→ **Exercise goal**
Which lines have the string "MIGKKQVYGEIPGVPLSGAVRAGDFVFVSGQVPFDEDGKIVTGDITTQTVVVMERIKTLLQHAGCQMEDIVKCNCWLQDTSEFNDFNIVYTSYFSANFPARATVRADLMVDAKVEVDAIAWKPLVSS"? Copy all of them from the entries below.

Start of Supplied information

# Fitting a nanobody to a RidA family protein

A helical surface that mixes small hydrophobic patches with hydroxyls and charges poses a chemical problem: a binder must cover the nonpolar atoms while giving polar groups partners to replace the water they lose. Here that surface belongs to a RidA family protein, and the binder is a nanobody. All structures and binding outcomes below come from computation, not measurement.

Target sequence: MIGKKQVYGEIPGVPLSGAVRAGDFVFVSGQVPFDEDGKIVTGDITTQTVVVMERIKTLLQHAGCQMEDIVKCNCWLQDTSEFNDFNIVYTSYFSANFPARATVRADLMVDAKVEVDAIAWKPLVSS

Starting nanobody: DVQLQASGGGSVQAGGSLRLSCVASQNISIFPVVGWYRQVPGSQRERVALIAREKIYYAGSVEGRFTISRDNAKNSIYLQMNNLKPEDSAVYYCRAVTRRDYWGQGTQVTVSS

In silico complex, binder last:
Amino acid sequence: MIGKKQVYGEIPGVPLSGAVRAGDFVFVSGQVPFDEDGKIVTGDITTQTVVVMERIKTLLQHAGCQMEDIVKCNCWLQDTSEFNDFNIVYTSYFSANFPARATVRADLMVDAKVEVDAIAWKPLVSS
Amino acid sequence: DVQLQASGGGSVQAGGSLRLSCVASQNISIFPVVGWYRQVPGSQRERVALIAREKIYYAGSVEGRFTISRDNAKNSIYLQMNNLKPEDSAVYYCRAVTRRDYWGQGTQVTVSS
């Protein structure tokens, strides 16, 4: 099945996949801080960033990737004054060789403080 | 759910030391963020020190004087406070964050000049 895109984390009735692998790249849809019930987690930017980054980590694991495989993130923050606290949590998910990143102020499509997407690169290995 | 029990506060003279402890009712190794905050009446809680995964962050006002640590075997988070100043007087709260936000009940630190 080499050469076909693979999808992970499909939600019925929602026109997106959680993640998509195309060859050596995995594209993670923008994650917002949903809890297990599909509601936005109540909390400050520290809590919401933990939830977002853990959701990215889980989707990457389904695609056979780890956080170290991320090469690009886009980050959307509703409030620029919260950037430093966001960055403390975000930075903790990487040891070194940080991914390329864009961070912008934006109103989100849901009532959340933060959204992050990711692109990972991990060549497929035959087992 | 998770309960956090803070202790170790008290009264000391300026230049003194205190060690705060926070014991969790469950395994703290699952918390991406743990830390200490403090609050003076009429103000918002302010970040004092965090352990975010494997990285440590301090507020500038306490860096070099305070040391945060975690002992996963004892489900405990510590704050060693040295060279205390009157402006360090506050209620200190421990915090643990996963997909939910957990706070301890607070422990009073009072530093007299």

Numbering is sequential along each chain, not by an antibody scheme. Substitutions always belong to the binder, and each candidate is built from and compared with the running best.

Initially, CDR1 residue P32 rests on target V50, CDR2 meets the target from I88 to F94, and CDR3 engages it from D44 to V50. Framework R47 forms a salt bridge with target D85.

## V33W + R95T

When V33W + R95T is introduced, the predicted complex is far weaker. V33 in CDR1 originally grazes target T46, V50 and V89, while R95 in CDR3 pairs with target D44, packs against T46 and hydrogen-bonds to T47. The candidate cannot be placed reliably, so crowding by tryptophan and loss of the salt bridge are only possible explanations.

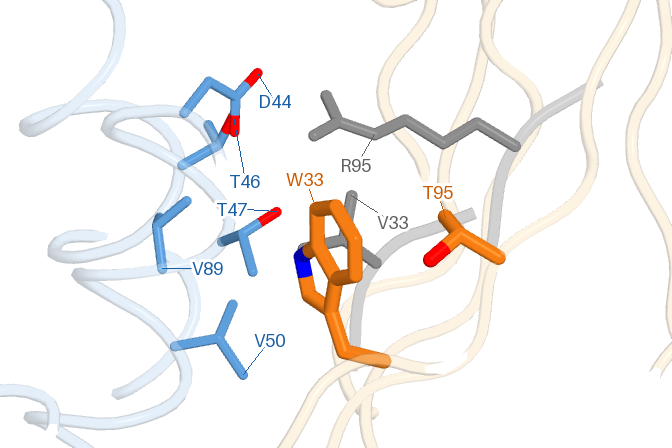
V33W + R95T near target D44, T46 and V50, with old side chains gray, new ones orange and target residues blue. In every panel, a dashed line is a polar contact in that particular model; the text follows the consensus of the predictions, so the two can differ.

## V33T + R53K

End of Supplied information
Start of Supplied information

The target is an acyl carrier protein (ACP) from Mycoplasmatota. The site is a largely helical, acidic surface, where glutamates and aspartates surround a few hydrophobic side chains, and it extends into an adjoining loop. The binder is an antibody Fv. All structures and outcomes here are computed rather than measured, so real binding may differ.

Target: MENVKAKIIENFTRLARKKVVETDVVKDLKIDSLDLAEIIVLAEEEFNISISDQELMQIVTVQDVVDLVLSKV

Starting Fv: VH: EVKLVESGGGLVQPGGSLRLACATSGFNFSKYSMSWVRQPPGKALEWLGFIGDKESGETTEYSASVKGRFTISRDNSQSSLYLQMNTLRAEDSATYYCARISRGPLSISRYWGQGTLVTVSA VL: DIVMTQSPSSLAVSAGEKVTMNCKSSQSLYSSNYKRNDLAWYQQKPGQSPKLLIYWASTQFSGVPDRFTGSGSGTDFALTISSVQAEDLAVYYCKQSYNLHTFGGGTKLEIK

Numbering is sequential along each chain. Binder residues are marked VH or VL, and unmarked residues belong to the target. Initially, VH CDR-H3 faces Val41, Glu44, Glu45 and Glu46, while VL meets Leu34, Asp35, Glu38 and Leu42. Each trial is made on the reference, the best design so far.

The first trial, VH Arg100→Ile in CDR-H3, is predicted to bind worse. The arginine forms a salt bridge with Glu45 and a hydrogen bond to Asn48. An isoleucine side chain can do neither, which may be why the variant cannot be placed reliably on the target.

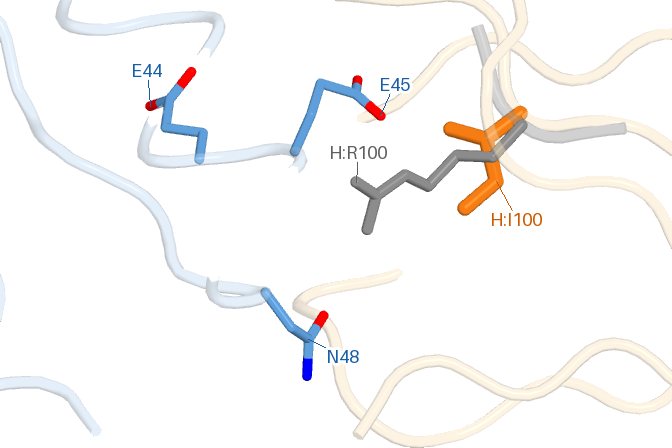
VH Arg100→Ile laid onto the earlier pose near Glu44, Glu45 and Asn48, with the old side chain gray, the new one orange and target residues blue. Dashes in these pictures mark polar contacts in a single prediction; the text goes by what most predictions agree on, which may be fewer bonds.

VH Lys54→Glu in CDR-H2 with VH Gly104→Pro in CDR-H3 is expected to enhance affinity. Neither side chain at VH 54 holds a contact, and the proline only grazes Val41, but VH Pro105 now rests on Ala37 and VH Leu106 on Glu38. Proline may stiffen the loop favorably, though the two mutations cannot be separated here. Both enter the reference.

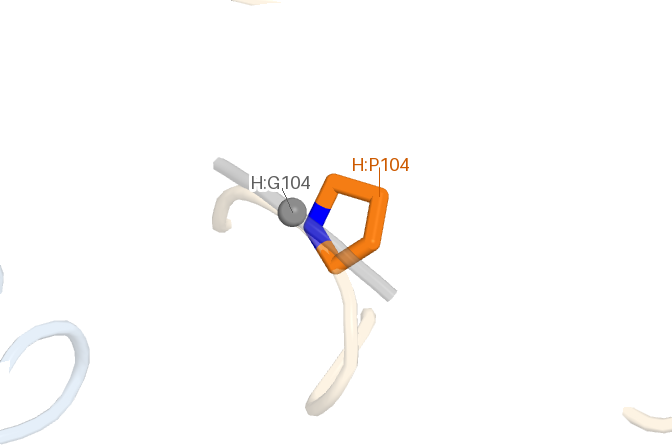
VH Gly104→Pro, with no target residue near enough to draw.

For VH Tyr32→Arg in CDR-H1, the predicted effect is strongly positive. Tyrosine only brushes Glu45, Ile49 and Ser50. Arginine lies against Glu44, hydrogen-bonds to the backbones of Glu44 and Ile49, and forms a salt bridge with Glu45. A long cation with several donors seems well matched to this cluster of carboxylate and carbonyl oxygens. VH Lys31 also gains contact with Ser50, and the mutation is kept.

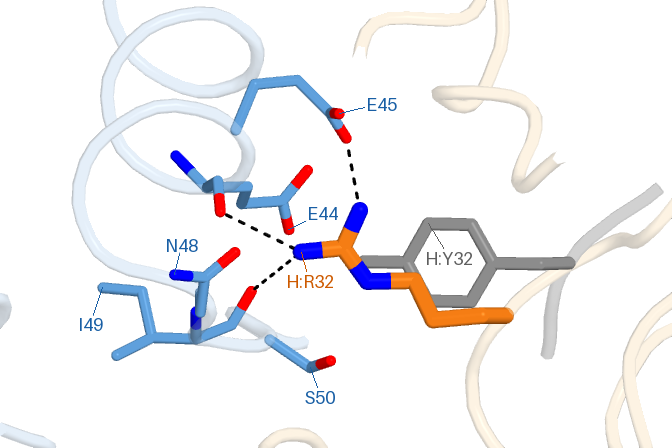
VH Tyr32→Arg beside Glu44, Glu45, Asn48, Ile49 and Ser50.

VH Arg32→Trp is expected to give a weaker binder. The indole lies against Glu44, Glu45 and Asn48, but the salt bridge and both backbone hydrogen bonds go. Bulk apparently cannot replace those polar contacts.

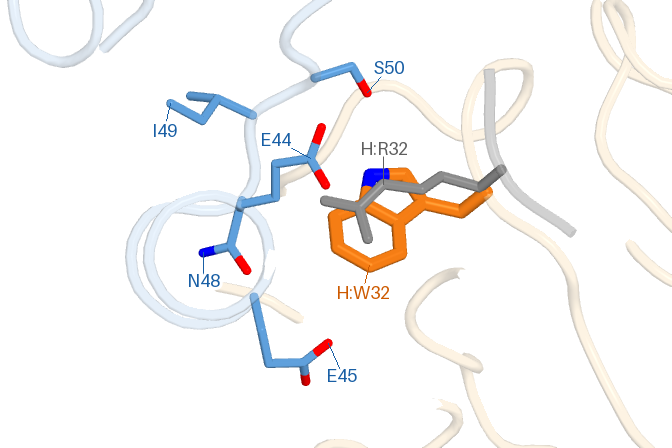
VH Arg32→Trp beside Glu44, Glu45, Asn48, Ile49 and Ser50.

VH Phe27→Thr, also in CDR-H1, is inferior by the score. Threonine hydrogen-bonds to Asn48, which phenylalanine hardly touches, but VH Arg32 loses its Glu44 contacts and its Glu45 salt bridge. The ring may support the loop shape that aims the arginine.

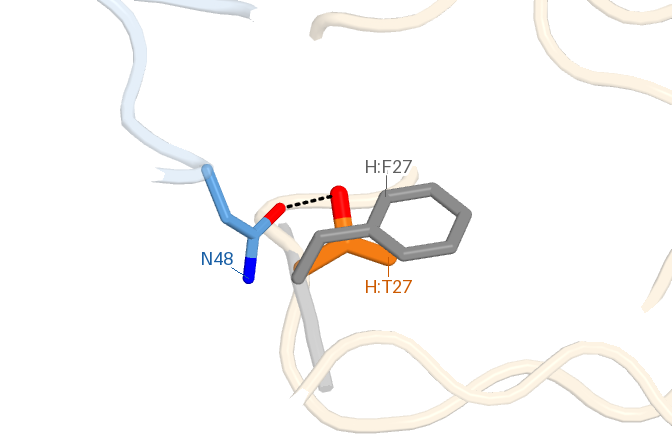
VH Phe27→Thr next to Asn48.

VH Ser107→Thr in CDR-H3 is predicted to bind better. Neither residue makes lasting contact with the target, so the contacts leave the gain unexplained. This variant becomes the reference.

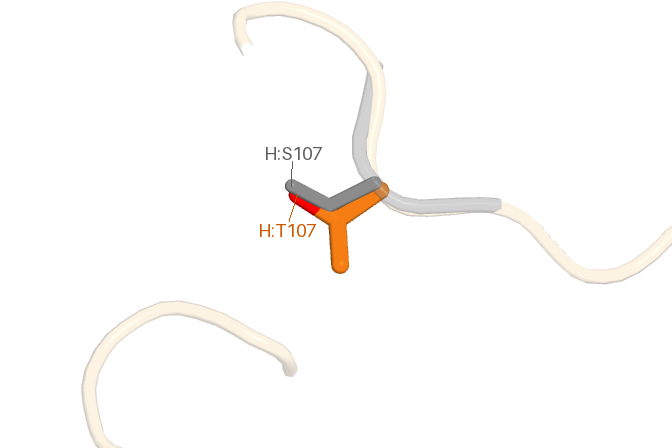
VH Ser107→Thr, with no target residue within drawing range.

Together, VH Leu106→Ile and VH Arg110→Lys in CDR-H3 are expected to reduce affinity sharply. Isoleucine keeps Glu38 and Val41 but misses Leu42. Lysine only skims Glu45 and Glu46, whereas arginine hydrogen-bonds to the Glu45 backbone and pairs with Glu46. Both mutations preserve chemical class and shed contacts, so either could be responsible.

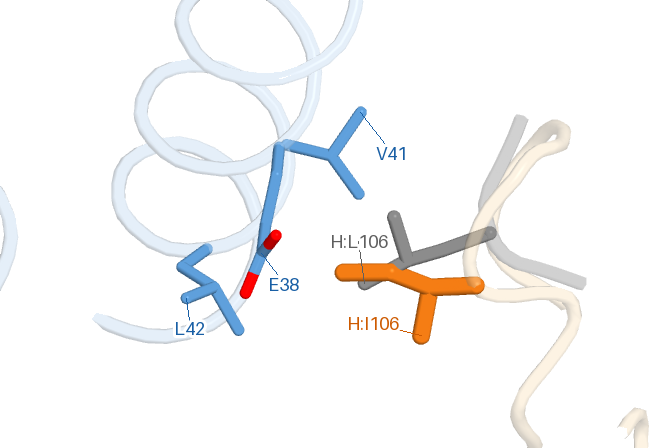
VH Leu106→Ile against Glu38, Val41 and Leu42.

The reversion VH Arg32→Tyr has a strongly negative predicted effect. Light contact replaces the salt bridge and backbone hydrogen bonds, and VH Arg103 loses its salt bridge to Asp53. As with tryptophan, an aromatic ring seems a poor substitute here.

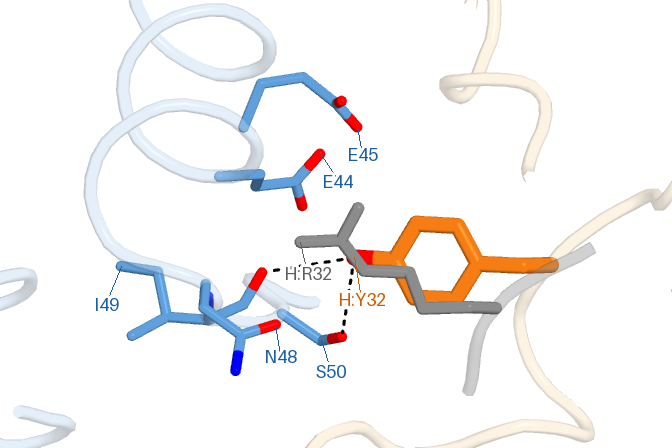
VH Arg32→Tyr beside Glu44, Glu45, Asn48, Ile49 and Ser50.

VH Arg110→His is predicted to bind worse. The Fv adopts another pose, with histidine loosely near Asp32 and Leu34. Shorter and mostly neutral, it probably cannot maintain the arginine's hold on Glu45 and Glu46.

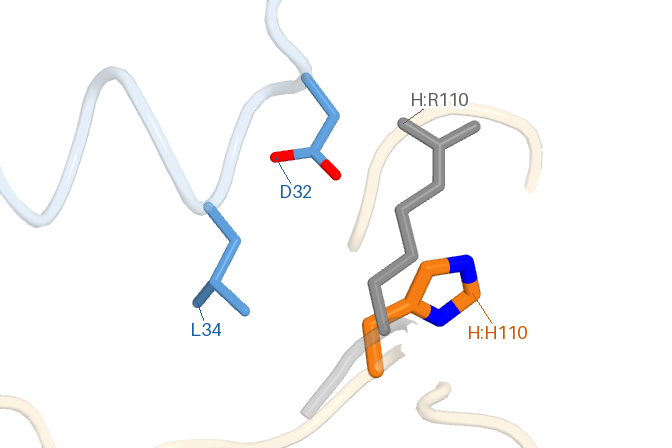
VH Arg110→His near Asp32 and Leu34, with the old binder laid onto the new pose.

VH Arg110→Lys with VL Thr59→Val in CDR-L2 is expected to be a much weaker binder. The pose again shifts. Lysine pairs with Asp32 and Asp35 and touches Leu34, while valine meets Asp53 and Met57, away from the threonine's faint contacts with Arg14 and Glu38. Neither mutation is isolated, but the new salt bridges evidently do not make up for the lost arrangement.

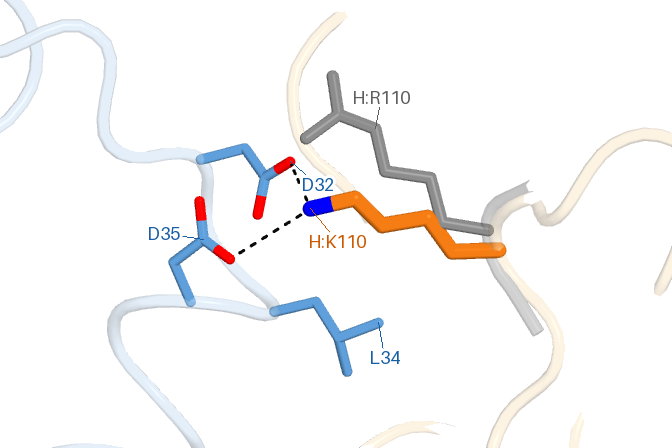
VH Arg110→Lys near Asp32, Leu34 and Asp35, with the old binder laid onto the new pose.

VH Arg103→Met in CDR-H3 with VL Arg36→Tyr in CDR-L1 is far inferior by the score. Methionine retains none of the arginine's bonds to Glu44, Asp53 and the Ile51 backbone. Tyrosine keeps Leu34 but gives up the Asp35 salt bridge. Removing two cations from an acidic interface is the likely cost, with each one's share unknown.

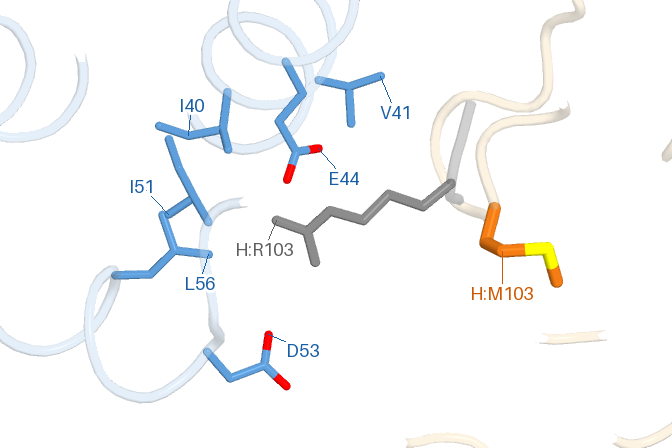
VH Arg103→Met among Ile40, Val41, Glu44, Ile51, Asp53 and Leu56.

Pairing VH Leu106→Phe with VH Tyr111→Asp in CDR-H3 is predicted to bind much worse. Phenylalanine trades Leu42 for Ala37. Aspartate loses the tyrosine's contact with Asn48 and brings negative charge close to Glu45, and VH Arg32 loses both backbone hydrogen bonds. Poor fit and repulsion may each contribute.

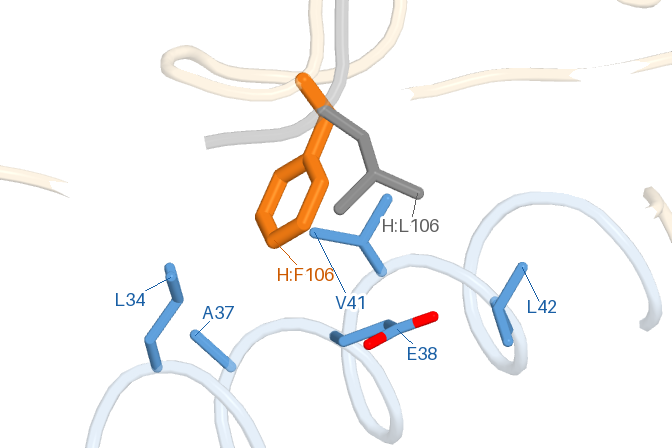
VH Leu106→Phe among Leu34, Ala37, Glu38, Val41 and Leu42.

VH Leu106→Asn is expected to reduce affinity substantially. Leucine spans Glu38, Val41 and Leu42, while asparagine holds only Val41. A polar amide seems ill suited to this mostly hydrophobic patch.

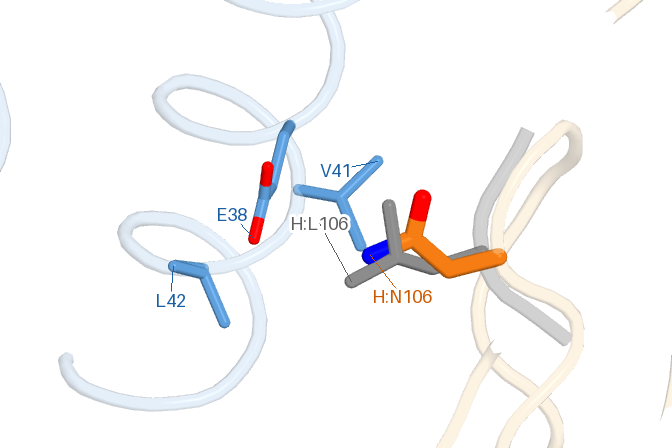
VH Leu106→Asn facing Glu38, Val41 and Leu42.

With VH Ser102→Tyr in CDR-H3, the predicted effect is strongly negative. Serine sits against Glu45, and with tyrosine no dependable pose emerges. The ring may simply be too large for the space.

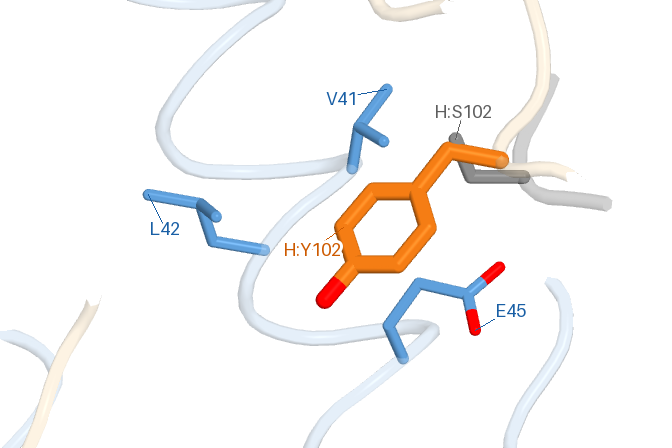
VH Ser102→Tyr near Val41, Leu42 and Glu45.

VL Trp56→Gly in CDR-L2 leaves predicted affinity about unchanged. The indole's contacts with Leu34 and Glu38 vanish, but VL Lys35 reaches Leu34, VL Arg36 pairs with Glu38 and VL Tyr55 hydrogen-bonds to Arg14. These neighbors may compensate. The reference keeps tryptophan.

End of Supplied information

→ **Answer to the exercise**
Target sequence: MIGKKQVYGEIPGVPLSGAVRAGDFVFVSGQVPFDEDGKIVTGDITTQTVVVMERIKTLLQHAGCQMEDIVKCNCWLQDTSEFNDFNIVYTSYFSANFPARATVRADLMVDAKVEVDAIAWKPLVSS
Amino acid sequence: MIGKKQVYGEIPGVPLSGAVRAGDFVFVSGQVPFDEDGKIVTGDITTQTVVVMERIKTLLQHAGCQMEDIVKCNCWLQDTSEFNDFNIVYTSYFSANFPARATVRADLMVDAKVEVDAIAWKPLVSS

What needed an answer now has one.